____ Record excerpts
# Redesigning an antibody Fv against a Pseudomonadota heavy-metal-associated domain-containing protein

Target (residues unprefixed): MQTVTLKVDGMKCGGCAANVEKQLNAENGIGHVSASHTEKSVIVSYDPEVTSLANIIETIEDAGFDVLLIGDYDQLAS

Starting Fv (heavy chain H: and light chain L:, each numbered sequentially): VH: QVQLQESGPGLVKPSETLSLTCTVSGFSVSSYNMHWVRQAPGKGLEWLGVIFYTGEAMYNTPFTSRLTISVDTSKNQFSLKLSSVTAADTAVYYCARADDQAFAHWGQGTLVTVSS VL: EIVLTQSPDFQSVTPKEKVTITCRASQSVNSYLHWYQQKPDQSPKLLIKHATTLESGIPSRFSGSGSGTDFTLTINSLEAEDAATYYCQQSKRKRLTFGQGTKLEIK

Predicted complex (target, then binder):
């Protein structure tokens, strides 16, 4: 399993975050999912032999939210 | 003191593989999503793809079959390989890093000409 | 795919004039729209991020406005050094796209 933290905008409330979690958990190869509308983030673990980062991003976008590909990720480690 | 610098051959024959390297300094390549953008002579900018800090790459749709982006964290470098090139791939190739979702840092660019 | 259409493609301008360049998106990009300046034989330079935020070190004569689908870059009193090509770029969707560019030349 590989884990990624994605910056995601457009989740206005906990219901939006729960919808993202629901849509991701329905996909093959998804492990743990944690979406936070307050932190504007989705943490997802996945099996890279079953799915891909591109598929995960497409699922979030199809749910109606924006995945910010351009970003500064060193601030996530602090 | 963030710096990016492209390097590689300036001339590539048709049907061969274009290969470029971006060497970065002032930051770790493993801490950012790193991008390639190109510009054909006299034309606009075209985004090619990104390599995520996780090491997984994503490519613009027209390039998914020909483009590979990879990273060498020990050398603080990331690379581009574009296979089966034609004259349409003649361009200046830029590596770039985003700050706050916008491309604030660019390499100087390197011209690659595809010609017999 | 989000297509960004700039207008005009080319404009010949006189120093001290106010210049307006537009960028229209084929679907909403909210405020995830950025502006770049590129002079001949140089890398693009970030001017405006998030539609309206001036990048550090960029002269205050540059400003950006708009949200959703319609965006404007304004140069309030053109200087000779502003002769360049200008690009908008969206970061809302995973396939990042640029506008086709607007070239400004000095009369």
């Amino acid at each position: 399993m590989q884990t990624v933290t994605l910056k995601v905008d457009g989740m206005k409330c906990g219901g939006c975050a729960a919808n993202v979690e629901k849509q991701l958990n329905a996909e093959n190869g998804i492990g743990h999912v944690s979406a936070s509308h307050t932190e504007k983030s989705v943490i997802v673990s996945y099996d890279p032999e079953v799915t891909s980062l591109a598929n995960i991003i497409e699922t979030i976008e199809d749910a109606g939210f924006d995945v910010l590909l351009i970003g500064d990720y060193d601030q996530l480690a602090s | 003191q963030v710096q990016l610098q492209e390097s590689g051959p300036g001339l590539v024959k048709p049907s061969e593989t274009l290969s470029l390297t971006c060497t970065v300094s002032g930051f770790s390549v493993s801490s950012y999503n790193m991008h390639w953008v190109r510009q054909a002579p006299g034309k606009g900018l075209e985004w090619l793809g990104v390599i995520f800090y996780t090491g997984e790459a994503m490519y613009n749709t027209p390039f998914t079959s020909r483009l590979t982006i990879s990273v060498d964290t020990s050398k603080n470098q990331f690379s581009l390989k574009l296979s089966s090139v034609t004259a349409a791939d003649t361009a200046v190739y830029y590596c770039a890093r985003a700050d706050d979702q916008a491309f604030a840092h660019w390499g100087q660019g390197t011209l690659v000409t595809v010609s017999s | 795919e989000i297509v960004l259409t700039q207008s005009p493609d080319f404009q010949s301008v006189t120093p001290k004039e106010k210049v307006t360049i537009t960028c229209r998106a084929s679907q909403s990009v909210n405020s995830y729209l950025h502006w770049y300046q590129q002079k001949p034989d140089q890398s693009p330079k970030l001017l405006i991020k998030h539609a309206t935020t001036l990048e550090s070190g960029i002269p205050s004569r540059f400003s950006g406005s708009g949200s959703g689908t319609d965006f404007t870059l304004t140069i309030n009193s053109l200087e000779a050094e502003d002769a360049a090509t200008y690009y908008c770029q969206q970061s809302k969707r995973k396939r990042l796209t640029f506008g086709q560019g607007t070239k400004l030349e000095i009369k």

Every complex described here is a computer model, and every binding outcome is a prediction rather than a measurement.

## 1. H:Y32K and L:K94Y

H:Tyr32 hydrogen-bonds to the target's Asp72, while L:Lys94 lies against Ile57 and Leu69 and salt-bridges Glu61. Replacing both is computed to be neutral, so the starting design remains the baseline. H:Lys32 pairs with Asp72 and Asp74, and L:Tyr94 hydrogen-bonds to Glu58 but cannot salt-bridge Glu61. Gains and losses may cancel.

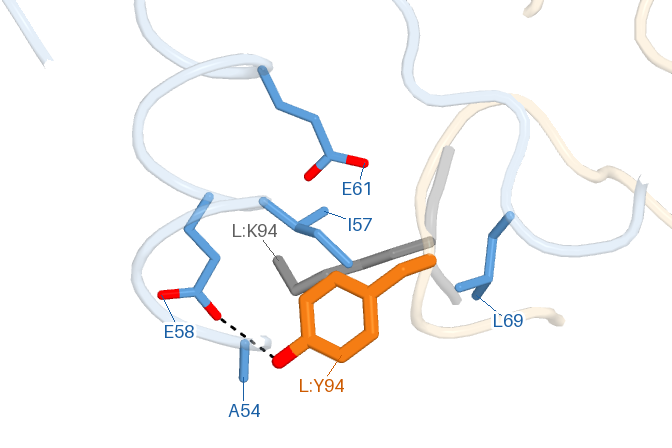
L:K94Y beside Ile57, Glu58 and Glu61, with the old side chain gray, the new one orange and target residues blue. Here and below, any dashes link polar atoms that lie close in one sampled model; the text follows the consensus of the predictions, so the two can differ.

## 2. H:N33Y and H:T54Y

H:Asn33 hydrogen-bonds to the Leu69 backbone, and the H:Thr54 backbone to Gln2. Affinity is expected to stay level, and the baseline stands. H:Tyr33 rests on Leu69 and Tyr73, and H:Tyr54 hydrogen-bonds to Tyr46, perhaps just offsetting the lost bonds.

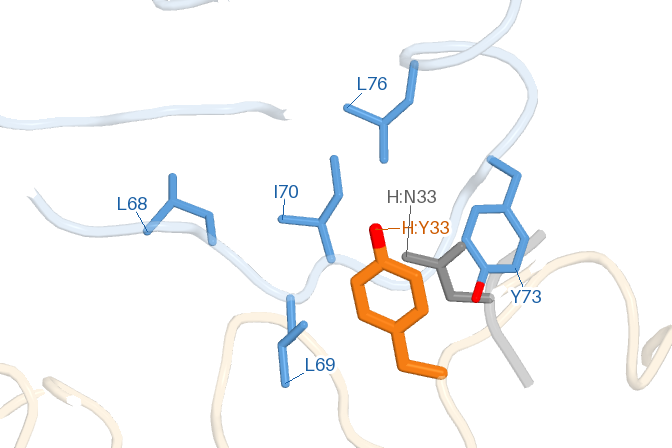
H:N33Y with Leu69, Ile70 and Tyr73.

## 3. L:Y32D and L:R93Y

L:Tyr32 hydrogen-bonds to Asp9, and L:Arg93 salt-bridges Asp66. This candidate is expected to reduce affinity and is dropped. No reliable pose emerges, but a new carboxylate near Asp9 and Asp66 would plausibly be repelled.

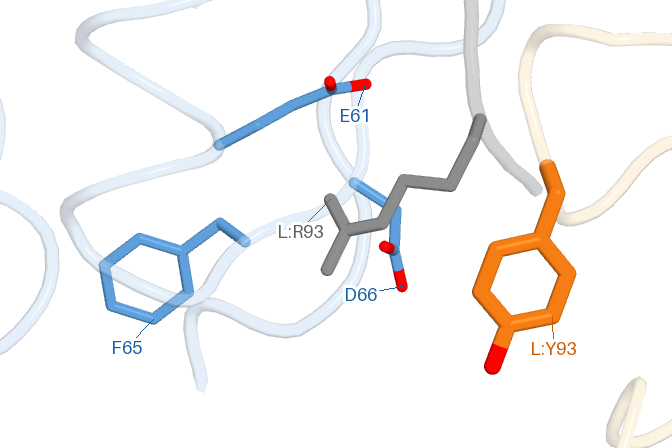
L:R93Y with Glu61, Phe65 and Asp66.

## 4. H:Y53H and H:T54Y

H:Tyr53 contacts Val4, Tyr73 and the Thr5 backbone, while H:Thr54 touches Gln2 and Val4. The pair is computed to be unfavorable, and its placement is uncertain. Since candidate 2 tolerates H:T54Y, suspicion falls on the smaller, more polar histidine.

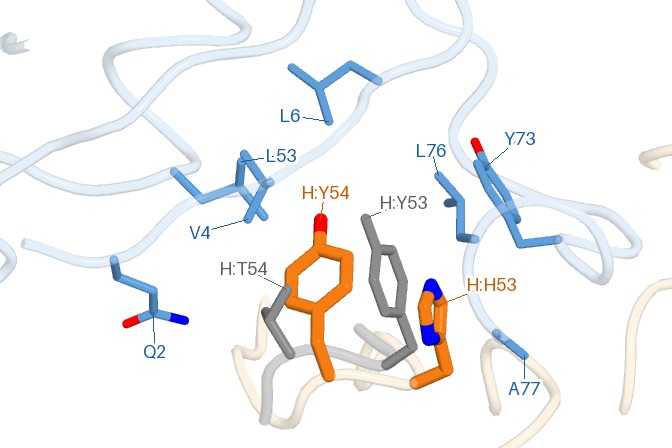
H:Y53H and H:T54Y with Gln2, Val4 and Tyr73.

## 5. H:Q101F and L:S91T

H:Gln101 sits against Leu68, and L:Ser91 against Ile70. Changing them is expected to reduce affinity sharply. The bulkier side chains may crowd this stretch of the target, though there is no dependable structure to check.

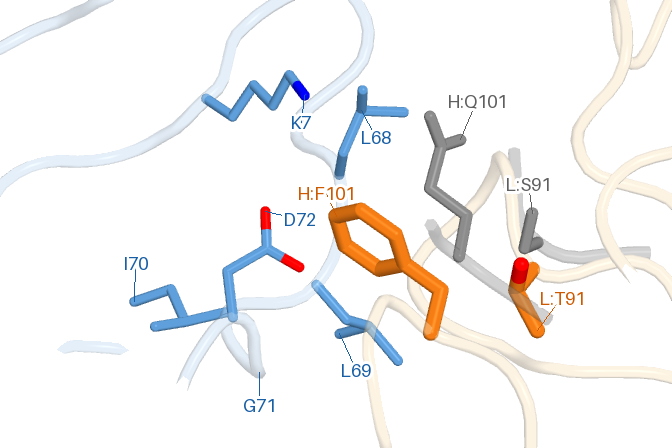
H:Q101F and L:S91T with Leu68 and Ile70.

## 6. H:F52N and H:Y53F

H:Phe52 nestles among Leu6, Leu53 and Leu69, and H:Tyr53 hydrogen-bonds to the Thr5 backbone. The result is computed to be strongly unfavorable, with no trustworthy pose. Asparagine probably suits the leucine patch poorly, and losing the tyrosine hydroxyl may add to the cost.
________
Problem description: Your answer must be the line with "H:Q101F and L:S91T with Leu68 and Ile70." and all lines after it through the final line of the entries, copied exactly and with nothing added.

Answer section:
H:Q101F and L:S91T with Leu68 and Ile70.

## 6. H:F52N and H:Y53F

H:Phe52 nestles among Leu6, Leu53 and Leu69, and H:Tyr53 hydrogen-bonds to the Thr5 backbone. The result is computed to be strongly unfavorable, with no trustworthy pose. Asparagine probably suits the leucine patch poorly, and losing the tyrosine hydroxyl may add to the cost.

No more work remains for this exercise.